ESR is the indicator of chronic inflammatory disease state.[31] Several factors which are increased in acute tissue damage, chronic inflammation, and chronic infection could have a relevant role in increased erythrocyte aggregation.[32] RA accompanied by raised CRP levels and CRP plays important role in the induction and maintenance of increased erythrocyte aggregation in the blood of RA patients.[33] Treatment with formulation showed reduction in ESR. The outcomes may infer that formulation have protective effect on late-phase inflammatory markers. Thus, the reduction in the ESR brought about by treatment support its antiarthritic effect.
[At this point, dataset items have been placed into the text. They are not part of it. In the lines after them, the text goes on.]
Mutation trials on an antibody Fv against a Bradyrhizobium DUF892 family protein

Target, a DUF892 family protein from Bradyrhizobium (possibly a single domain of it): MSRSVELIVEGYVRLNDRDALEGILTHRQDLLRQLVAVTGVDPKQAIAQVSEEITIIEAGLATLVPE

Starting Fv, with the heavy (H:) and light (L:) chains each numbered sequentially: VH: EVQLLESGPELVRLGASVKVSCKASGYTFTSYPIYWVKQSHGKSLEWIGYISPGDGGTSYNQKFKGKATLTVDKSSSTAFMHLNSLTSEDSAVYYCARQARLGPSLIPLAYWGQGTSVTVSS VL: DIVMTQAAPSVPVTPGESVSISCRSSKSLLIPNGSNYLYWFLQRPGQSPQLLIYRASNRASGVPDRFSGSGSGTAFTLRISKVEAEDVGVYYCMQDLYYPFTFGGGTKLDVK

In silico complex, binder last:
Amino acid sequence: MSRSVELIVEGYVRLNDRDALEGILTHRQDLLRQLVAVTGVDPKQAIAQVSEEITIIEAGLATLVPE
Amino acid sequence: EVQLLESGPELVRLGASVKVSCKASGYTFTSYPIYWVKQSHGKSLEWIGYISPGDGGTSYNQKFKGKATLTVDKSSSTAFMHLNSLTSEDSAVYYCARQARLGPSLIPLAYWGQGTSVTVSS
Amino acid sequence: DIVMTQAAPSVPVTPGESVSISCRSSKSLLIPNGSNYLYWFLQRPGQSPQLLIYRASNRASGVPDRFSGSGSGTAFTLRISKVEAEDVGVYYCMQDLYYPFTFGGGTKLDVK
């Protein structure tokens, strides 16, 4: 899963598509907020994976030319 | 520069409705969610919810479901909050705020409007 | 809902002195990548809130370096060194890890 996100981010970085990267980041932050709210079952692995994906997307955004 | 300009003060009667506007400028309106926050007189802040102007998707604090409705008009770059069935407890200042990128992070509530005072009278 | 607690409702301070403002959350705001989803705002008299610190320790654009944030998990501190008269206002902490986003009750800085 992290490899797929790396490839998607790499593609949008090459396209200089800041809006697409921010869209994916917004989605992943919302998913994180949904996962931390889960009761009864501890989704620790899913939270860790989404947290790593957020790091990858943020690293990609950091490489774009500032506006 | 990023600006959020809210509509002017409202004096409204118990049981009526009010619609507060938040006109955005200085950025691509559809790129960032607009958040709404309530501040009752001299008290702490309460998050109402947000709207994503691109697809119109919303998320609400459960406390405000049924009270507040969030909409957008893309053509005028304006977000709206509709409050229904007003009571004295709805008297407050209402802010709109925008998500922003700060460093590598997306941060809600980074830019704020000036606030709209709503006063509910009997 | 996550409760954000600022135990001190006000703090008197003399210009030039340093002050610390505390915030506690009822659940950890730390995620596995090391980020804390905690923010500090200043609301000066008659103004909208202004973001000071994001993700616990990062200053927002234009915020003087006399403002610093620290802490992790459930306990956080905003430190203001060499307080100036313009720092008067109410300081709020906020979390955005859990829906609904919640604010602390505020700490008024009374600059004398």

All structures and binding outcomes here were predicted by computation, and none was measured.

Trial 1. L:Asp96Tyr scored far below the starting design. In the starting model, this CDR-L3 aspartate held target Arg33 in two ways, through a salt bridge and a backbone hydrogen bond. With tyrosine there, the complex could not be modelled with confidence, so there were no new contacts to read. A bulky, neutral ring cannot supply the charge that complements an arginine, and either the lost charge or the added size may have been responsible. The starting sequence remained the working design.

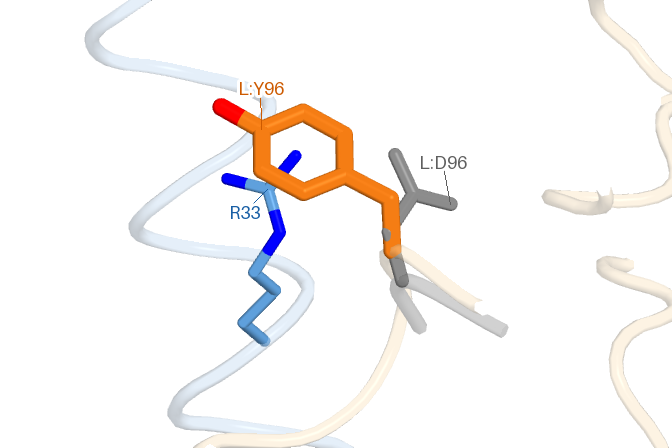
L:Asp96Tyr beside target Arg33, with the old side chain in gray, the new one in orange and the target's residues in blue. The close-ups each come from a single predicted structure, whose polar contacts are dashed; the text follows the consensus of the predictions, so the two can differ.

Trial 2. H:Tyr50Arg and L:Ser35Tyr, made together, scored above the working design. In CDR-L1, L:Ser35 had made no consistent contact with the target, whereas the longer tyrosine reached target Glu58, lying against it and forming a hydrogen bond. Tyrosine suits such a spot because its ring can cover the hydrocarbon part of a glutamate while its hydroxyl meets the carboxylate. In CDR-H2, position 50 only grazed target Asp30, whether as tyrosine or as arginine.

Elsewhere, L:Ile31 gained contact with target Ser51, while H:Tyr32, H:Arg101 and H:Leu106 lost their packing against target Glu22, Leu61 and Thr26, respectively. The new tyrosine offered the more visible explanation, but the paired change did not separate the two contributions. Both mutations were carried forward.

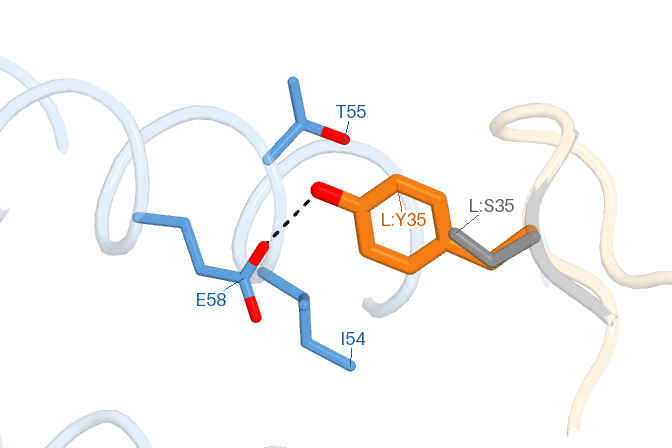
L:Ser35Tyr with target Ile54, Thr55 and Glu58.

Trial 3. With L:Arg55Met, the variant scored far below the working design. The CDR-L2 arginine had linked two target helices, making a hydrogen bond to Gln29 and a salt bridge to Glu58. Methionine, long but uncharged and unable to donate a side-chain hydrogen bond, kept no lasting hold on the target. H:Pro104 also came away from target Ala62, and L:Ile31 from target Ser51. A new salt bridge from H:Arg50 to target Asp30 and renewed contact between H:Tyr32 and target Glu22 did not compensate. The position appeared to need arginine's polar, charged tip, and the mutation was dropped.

It is proposed that the reduction in the Hb count during arthritis results from reduced erythropoietin levels, a decreased response of the bone marrow erythropoietin and premature destruction of red blood cells. Thus, increase in the Hb count brought about by formulation further support its antiarthritic effect.
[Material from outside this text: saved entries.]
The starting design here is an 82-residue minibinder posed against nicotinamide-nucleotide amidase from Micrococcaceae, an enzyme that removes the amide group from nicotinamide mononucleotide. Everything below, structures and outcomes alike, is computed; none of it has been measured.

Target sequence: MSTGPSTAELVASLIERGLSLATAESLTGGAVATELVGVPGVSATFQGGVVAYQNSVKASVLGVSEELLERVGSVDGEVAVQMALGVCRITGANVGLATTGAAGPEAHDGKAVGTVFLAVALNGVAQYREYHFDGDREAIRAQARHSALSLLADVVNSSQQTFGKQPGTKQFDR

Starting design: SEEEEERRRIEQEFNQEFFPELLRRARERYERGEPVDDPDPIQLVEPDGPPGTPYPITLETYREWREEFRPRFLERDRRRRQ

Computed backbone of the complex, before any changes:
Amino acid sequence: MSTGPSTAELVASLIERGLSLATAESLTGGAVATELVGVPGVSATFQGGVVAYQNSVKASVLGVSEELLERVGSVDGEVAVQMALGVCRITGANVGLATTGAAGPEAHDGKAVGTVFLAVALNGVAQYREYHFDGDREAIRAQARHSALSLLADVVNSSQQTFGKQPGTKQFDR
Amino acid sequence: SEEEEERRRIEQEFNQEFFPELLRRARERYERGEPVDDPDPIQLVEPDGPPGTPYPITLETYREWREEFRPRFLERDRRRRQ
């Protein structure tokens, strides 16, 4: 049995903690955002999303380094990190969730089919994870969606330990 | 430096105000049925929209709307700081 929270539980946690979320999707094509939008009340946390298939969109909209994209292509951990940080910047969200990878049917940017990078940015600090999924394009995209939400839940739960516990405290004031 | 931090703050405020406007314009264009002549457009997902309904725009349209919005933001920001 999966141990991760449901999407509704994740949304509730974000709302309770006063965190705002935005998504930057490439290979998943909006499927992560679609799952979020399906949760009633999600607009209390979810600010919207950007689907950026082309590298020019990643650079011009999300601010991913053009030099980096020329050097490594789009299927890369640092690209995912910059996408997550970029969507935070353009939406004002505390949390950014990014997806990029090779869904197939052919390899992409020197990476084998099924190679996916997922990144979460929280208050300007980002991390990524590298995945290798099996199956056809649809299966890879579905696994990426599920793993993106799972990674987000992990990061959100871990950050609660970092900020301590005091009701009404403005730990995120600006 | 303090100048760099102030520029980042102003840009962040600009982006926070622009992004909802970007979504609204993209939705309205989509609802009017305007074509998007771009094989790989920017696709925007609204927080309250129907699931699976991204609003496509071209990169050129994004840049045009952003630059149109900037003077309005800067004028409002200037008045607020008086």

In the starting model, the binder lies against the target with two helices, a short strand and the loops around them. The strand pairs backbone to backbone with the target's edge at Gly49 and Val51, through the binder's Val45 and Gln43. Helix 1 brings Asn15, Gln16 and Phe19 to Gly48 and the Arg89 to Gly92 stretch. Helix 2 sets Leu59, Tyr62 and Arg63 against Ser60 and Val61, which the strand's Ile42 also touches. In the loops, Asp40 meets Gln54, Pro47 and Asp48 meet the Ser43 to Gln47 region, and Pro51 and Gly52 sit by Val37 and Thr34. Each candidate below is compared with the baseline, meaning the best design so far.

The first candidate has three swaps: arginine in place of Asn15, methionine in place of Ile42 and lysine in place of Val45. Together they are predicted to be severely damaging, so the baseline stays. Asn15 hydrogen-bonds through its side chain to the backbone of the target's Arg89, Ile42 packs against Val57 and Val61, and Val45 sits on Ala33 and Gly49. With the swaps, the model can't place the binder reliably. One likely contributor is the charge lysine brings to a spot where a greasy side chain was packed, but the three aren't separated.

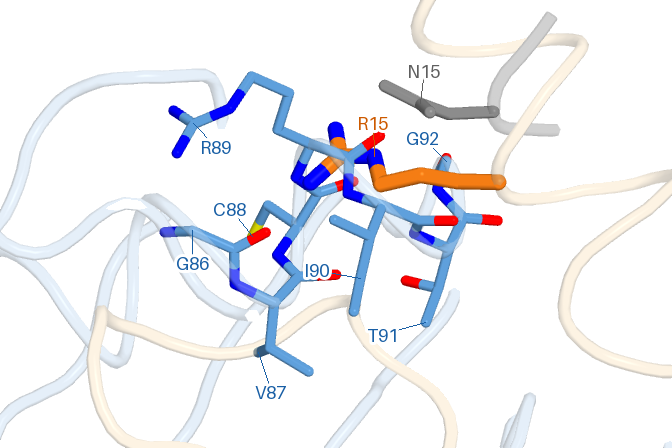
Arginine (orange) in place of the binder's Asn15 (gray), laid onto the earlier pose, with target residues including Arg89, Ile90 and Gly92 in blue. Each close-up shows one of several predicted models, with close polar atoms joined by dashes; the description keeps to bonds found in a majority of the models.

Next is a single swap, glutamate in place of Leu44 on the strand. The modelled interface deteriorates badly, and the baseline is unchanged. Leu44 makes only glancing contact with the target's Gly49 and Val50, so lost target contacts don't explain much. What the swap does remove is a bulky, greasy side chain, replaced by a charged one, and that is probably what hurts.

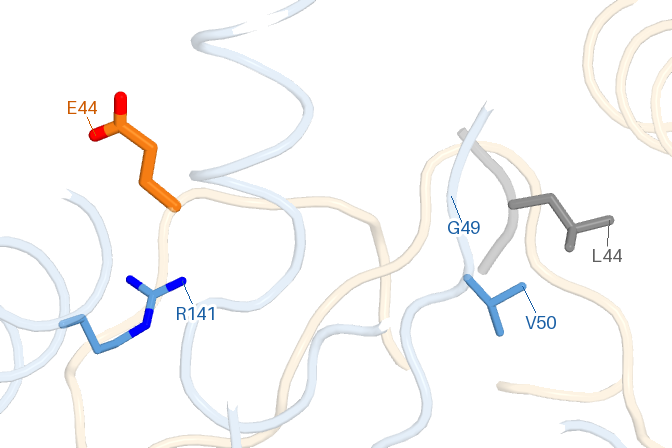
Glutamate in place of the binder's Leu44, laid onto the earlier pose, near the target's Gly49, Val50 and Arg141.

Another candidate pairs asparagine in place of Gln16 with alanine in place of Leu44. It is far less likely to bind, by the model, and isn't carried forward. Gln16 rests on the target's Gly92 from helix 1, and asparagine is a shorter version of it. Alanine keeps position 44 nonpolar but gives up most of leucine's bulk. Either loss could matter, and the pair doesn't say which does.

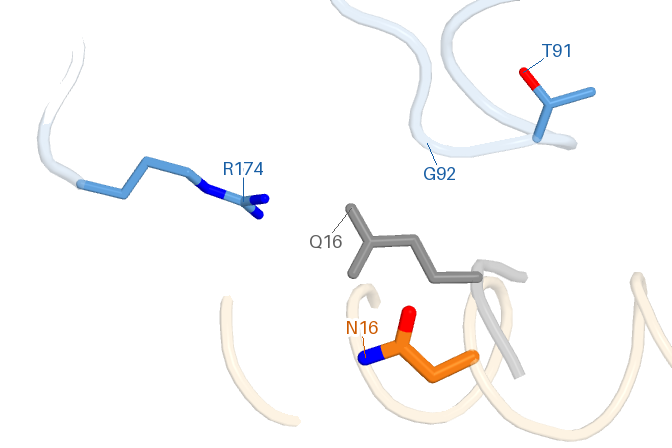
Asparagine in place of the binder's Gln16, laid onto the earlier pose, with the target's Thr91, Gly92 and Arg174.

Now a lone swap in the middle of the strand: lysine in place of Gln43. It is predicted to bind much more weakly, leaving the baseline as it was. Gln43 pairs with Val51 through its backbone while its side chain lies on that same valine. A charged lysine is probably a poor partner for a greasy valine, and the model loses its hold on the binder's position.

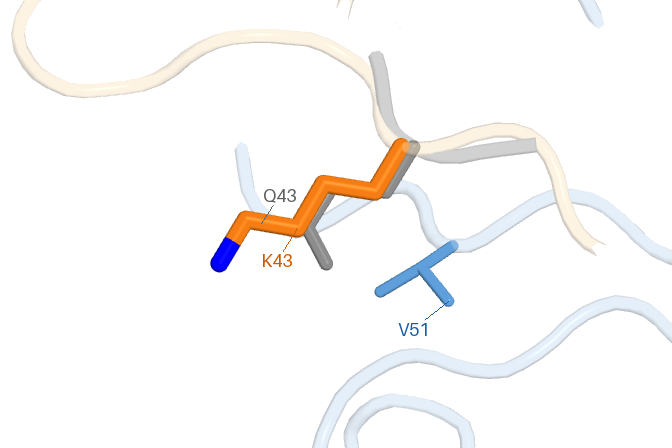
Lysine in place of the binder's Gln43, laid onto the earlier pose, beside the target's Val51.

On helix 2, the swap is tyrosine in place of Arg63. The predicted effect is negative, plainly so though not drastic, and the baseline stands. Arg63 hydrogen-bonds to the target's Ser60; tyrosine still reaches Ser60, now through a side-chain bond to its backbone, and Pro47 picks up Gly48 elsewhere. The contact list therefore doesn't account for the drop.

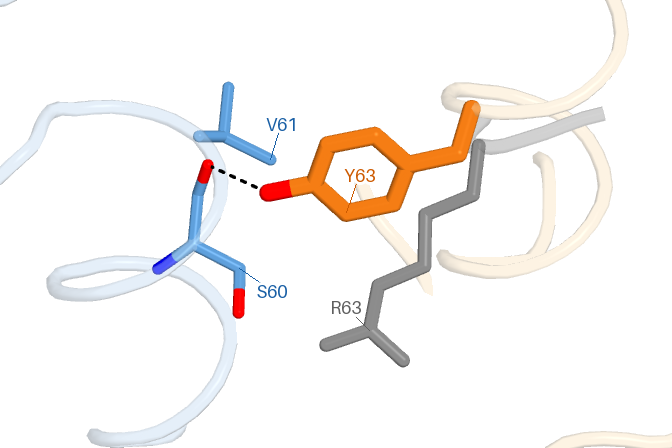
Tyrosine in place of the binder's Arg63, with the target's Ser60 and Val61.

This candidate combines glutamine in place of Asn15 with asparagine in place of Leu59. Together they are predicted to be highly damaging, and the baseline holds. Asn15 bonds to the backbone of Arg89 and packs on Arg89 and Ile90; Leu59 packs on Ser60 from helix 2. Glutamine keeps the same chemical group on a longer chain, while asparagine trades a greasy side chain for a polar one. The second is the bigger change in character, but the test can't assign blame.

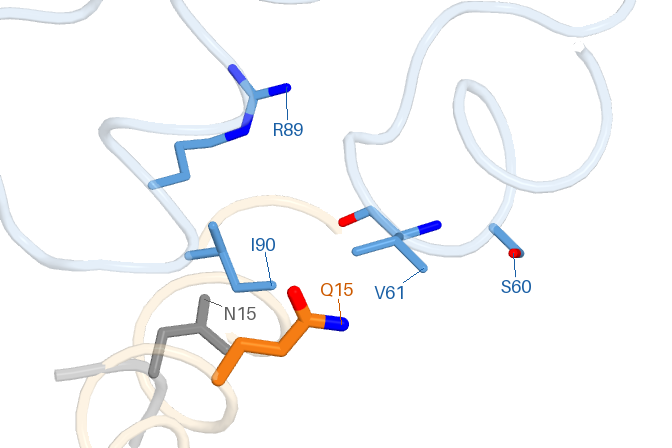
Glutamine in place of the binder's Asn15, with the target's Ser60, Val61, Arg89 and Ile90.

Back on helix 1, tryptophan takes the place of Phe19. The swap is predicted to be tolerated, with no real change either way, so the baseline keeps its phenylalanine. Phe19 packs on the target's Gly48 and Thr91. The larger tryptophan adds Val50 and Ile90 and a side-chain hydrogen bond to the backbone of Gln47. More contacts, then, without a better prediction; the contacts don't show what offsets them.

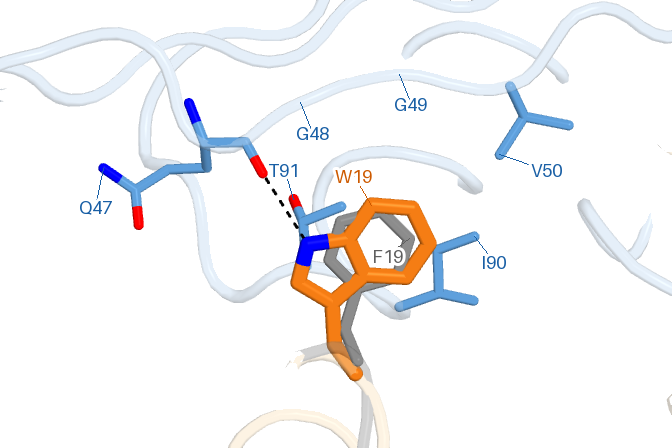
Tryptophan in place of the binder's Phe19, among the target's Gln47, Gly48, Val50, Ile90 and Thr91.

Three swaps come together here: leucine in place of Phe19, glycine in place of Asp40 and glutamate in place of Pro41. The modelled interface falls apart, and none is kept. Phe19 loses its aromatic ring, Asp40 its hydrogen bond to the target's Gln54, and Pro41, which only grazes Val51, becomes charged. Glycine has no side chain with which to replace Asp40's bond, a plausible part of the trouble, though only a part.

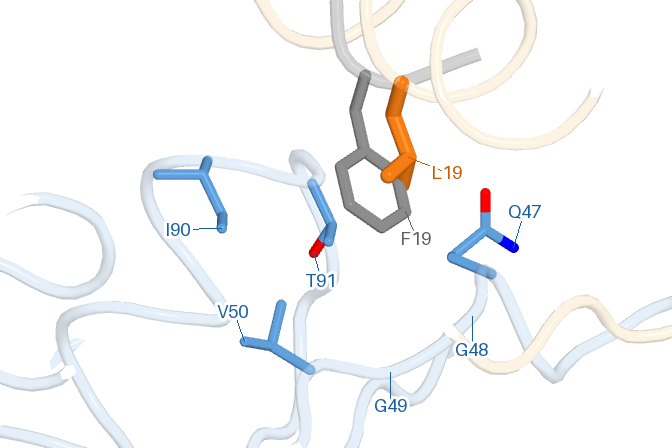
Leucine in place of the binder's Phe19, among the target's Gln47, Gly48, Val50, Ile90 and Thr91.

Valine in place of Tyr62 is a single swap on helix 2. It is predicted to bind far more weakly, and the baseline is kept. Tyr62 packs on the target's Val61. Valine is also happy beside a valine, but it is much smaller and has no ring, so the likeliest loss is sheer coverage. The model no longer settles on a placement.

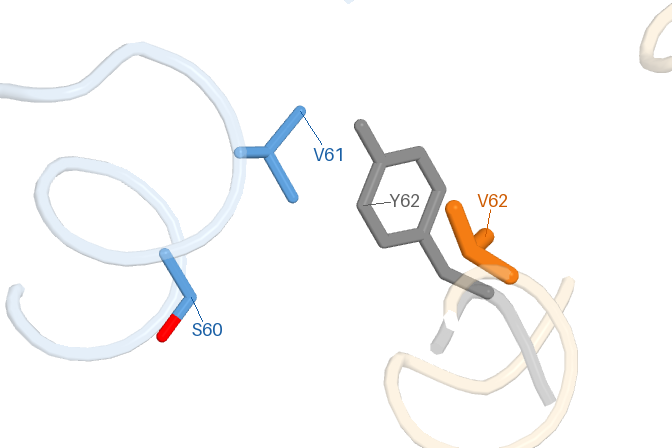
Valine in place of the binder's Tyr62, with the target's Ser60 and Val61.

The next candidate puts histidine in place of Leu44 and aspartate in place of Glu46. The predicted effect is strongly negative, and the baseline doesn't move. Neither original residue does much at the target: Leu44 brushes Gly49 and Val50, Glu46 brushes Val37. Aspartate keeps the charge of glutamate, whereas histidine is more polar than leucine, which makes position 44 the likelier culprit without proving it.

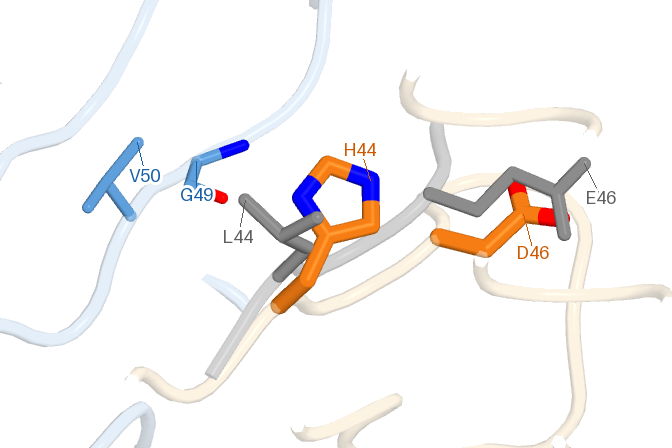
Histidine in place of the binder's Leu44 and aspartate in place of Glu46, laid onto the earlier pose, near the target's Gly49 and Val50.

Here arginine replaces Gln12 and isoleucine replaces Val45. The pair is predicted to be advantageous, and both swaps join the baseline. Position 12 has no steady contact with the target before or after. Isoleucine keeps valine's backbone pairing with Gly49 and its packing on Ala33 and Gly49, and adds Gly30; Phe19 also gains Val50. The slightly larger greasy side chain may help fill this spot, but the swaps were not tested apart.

Histopathological evaluations of ankle joints in normal control group showed normal joint structure, no cartilage destruction, and no signs of inflammation or other distortion was observed. While in arthritic animals showed mild to moderate hyperplasia of synovium; focal cartilage destruction; presence of pannus formation with destruction of joint space. It also showed marked damage of articular structure indicating joint damage and inflammation. The pannus formation and bone erosion associated with inhibition of neutrophil infiltration.[34] Hyperplastic synovial tissue (pannus) may erode cartilage, subchondral bone, articular capsule, and ligaments.[35] Treatment with RG and dexamethasone group showed significant improvement in hyperplasia of synovium as compared to disease control group which showed protective effect of formulation on hyperplasia of synovium support its antiarthritic effect. The inhibition of pannus formation and bone erosion may be associated with inhibition of neutrophil infiltration.

Traditional medicine and medicinal plants are the powerful source of new drugs, they contributing about 90% of the newly discovered pharmaceuticals. Traditional medicine continues to provide health coverage for over 80% of the world population, especially in the developing world.[27] Thus, on the basis of above results, it could be concluded that formulation, a combination of three herbal plants and maharasnadi kwath and suvarna bhasma exert a significant anti-inflammatory and immunosuppressive effect. This could be due to different types of active principles and different mechanism of action. However, the overall side effects like spleenomegaly and thymus suppration observed with formulation are less then that with dexamethasone which could be due to different mechanism of action of individual constituent present in formulation. Therefore, combination of plants with minerals is beneficial because combination of two or more compounds with different mechanism of action may have synergetic effect or may be reducing side effect of the other constituent. Thus, it is suggested that the herbomineral formulation may be able to be considered as safe supplementary therapy for a long-term and effective management of arthritic patients.